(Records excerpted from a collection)
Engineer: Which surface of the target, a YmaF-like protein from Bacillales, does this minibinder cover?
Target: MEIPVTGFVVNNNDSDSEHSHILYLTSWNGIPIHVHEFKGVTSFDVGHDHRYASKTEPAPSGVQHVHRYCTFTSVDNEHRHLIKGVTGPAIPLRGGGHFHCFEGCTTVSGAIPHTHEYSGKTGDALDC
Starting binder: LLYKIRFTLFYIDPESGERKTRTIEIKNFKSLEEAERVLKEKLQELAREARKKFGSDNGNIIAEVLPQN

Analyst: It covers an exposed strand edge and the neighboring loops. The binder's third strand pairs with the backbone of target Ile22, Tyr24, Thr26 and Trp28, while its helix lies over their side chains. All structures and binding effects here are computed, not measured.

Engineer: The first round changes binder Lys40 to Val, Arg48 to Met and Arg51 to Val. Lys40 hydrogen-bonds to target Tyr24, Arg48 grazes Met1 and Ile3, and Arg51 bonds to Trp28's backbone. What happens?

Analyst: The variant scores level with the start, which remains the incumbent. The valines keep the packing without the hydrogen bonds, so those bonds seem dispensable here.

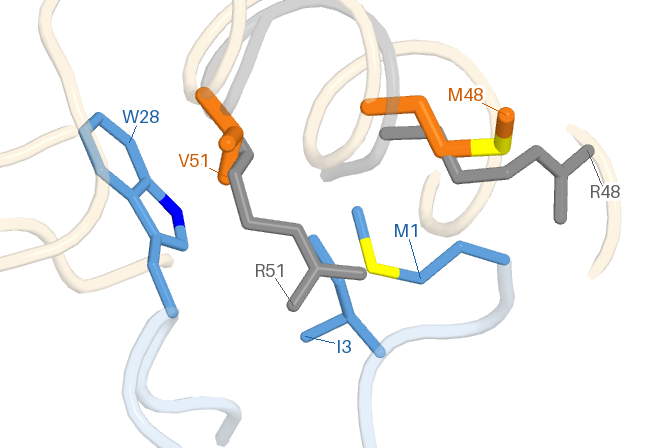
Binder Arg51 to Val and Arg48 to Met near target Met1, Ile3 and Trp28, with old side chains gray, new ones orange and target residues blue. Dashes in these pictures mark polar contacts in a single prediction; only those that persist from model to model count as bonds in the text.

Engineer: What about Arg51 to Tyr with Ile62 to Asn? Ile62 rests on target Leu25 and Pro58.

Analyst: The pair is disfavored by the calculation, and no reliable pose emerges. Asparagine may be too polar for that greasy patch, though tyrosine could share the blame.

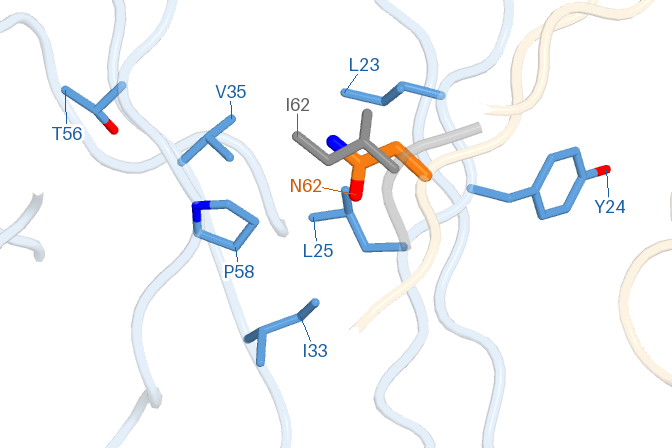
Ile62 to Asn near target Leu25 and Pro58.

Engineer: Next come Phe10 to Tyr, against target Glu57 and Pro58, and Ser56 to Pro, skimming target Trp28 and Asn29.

▶ [Exercise description]: Wherever the string "Analyst" appears in the records, copy the whole line.

▶ [Answer to the problem]:
Analyst: It covers an exposed strand edge and the neighboring loops. The binder's third strand pairs with the backbone of target Ile22, Tyr24, Thr26 and Trp28, while its helix lies over their side chains. All structures and binding effects here are computed, not measured.
Analyst: The variant scores level with the start, which remains the incumbent. The valines keep the packing without the hydrogen bonds, so those bonds seem dispensable here.
Analyst: The pair is disfavored by the calculation, and no reliable pose emerges. Asparagine may be too polar for that greasy patch, though tyrosine could share the blame.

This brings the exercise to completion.